*Data*:
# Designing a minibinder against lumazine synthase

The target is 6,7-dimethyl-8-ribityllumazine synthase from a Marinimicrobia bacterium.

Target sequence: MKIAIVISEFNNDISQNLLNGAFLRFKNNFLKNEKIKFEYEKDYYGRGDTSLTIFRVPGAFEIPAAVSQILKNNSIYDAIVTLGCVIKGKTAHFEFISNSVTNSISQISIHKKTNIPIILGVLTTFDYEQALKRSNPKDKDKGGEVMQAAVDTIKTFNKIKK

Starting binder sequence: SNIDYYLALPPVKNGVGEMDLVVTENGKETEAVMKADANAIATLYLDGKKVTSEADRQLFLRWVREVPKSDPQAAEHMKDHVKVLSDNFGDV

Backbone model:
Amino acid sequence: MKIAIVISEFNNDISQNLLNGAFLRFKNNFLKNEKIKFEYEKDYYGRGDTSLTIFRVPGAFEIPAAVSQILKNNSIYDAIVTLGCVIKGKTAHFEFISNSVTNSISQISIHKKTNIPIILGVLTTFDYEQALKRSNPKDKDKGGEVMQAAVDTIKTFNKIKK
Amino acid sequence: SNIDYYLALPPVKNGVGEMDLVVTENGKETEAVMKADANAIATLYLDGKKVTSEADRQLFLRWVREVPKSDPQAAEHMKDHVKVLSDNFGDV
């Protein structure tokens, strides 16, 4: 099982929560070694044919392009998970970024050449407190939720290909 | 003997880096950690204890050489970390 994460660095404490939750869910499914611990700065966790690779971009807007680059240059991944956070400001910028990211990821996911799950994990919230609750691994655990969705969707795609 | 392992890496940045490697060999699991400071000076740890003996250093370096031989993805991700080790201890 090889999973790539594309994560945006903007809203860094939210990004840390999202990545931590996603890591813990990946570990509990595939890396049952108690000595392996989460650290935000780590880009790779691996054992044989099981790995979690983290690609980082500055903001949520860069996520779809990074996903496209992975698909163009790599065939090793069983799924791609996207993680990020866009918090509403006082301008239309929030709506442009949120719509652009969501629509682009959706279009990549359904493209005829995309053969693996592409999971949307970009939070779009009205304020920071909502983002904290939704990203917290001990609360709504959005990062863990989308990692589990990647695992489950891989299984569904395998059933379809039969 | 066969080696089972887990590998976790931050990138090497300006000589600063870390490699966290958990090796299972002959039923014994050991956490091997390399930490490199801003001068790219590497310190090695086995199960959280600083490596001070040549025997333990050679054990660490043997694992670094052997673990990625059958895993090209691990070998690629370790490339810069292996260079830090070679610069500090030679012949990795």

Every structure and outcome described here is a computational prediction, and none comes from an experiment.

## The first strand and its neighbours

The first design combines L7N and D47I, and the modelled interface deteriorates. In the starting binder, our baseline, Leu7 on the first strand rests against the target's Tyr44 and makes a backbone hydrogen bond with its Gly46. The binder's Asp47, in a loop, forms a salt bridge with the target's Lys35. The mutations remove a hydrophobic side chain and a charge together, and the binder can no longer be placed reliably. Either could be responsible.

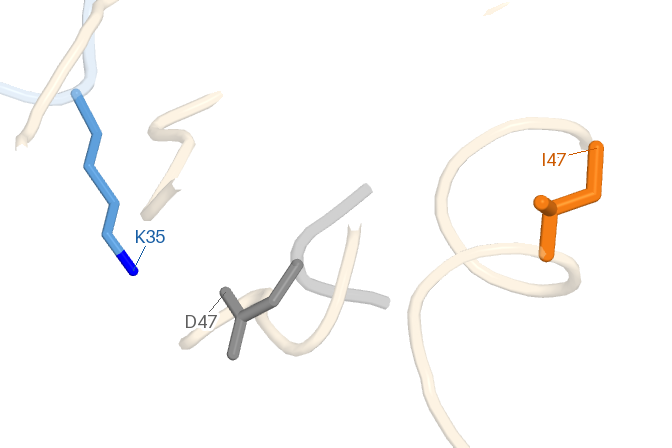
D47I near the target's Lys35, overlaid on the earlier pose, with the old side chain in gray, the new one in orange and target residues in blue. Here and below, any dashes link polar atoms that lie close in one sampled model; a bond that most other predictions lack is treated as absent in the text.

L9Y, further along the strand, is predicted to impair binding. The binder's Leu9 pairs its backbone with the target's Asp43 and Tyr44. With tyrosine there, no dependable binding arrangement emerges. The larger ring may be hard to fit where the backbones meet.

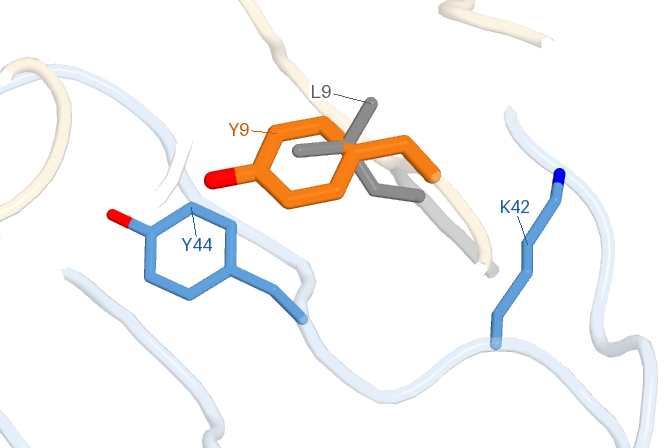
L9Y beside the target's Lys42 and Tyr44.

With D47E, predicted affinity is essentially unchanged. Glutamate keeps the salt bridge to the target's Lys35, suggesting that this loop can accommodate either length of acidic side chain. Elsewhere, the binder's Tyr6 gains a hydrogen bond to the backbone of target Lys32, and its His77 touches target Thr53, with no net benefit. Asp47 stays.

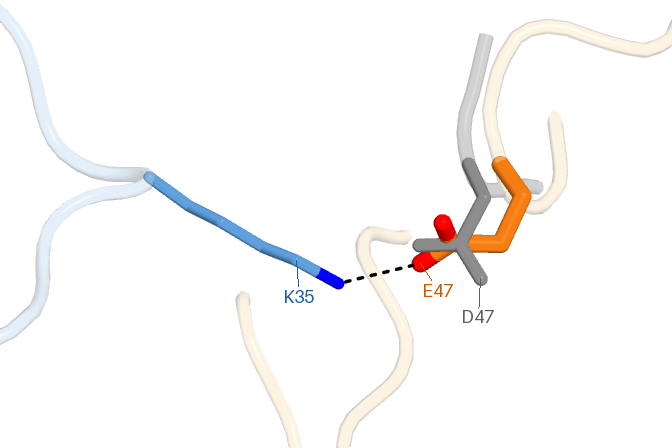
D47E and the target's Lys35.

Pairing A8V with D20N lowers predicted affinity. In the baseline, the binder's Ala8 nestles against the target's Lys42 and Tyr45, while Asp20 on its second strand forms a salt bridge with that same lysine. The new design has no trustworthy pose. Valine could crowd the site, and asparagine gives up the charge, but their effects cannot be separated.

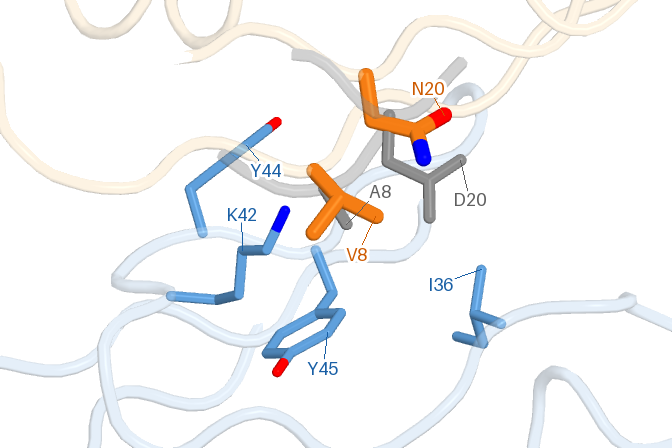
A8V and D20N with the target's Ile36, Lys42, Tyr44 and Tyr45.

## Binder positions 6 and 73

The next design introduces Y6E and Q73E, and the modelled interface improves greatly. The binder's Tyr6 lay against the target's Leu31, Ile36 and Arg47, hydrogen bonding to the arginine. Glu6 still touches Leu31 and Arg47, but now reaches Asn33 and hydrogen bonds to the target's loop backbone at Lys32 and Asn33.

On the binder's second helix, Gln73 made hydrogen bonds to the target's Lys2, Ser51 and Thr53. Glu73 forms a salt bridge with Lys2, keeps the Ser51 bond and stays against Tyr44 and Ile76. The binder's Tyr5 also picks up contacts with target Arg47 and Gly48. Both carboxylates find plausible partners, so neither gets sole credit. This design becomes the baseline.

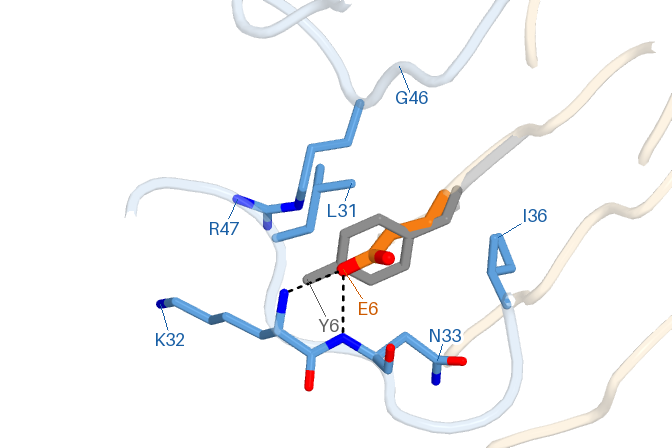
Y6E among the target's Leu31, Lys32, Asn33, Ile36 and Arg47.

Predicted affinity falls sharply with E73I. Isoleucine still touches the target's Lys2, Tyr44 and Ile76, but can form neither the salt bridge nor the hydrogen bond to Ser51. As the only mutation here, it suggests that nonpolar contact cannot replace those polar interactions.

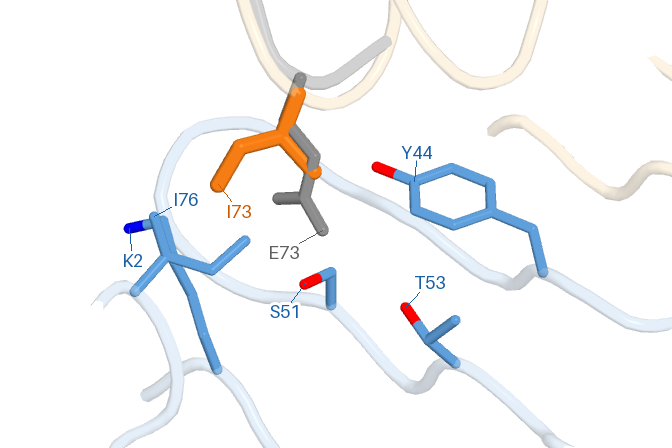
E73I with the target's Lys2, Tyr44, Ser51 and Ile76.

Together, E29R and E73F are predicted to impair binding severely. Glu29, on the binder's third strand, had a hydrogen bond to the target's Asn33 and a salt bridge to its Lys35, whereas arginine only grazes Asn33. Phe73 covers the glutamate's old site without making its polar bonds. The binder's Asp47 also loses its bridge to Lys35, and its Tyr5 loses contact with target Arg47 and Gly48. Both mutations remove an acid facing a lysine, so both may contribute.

*Work required*:
Provide the count of lines holding the word "synthase" in these entries, and no other words.

*Result below*:
2